**TASK ITEM:**
From the data below, copy exactly the lines that lie between the one holding "## VH N102R and H105G" and the one holding "Pairing VH N102R", including both, and nothing more.
INPUT MATERIAL below:
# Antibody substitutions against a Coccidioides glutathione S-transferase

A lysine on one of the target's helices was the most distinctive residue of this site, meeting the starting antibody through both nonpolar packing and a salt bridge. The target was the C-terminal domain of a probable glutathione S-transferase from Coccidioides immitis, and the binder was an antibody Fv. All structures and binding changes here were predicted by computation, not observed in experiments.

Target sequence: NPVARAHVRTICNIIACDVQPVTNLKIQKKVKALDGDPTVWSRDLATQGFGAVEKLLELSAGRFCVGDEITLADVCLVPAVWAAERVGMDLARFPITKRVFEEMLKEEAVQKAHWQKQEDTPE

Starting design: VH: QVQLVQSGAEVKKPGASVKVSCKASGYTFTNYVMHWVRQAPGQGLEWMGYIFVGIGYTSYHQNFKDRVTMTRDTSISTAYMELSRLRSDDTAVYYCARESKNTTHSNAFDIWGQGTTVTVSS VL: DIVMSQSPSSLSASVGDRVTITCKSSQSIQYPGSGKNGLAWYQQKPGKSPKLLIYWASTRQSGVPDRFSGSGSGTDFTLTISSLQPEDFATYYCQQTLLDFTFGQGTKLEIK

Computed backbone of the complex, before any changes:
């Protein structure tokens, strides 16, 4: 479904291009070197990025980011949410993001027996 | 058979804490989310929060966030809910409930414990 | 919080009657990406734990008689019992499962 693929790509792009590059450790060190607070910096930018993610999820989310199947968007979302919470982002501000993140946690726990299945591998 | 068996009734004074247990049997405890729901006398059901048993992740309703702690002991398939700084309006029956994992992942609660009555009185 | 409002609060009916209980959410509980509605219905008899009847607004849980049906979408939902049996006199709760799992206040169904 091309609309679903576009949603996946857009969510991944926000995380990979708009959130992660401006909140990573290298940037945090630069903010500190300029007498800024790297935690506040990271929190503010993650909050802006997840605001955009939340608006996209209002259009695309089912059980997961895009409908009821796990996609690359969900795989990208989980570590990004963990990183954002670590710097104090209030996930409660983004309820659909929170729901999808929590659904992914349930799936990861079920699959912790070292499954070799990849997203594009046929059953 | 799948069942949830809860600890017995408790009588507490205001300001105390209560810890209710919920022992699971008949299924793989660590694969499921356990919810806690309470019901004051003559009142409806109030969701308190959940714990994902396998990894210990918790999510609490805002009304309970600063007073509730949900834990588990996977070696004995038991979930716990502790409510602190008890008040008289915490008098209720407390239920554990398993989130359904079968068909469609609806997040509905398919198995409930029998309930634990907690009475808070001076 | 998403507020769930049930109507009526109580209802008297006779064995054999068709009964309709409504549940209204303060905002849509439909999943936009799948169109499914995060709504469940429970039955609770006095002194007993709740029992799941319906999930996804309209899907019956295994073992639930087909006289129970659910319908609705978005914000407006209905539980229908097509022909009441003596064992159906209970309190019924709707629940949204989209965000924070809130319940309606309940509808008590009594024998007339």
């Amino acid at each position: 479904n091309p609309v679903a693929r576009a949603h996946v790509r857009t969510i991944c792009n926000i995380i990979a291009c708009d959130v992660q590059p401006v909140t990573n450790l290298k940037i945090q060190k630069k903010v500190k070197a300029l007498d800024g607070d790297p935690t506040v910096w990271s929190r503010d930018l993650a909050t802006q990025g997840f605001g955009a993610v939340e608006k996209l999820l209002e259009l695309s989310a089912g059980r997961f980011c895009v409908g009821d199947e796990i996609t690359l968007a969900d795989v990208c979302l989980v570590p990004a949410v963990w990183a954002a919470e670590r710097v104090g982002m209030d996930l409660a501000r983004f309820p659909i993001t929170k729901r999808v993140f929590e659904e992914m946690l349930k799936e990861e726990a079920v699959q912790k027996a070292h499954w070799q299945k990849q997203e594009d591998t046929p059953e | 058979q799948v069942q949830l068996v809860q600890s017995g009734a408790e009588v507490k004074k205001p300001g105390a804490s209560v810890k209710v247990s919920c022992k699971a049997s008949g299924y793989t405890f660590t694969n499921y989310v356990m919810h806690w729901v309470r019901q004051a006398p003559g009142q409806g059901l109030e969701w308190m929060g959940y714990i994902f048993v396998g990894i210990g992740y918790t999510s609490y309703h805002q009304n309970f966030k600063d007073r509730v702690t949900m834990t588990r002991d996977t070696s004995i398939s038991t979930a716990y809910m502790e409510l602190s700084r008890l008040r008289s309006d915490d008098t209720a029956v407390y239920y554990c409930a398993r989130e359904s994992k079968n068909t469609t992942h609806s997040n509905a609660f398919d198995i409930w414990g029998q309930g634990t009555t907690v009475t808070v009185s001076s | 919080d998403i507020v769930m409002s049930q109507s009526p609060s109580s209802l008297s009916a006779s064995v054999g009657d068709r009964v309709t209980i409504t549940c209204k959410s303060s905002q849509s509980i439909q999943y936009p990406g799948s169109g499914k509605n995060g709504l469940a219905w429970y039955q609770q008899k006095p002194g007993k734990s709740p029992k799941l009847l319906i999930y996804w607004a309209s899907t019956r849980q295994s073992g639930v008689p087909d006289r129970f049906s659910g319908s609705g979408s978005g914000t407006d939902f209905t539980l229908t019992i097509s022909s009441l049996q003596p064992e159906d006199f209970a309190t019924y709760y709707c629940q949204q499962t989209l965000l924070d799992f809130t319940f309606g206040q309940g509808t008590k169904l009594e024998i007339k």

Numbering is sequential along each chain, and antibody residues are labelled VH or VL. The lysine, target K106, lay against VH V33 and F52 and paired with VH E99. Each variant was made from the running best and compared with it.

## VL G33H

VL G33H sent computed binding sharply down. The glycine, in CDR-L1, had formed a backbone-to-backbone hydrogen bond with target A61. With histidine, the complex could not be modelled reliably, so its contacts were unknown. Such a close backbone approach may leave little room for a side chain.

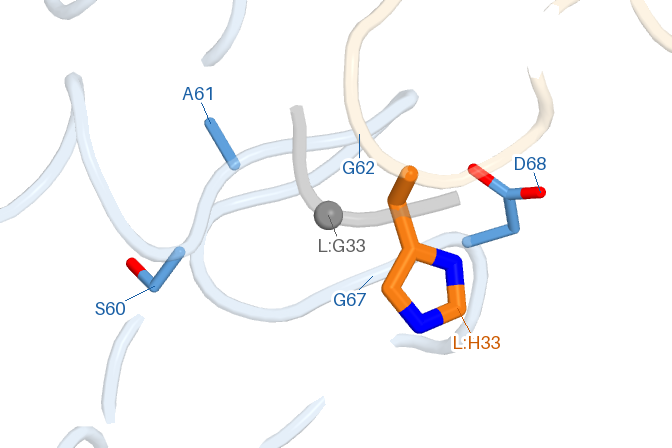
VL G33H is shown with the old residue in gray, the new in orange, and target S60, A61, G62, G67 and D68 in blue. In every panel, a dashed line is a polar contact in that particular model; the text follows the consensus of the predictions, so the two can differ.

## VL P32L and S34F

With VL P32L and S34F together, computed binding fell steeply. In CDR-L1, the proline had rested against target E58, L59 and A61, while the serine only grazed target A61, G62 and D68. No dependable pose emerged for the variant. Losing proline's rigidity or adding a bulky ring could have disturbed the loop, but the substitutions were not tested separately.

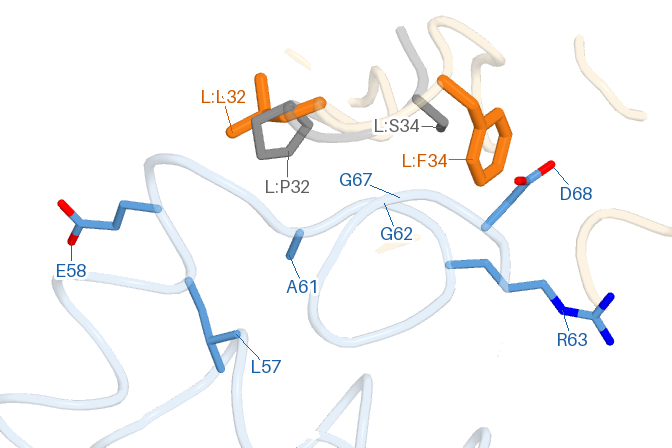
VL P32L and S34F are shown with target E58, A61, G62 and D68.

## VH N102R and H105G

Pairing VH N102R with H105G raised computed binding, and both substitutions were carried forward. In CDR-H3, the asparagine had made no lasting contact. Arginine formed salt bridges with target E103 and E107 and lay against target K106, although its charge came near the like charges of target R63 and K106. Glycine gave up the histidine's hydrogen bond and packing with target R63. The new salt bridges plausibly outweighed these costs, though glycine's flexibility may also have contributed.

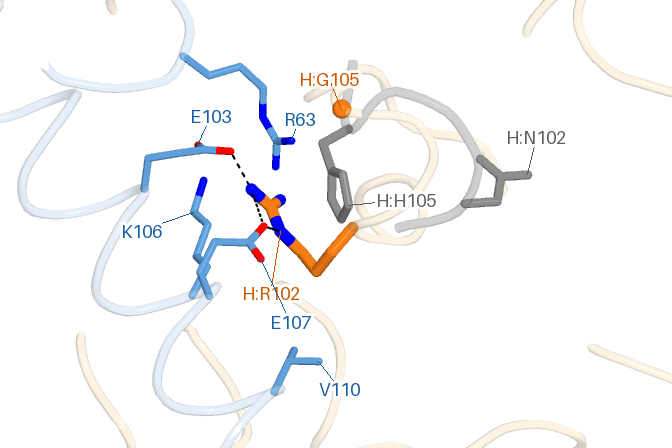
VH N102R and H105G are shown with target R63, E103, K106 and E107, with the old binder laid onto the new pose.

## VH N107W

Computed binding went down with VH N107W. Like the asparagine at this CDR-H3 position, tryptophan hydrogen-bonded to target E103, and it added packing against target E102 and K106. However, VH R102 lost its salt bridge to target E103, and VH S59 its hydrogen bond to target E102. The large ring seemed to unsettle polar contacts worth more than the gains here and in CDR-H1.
End of INPUT MATERIAL.
**WRITTEN SOLUTION:**
## VH N102R and H105G

Pairing VH N102R with H105G raised computed binding, and both substitutions were carried forward. In CDR-H3, the asparagine had made no lasting contact. Arginine formed salt bridges with target E103 and E107 and lay against target K106, although its charge came near the like charges of target R63 and K106. Glycine gave up the histidine's hydrogen bond and packing with target R63. The new salt bridges plausibly outweighed these costs, though glycine's flexibility may also have contributed.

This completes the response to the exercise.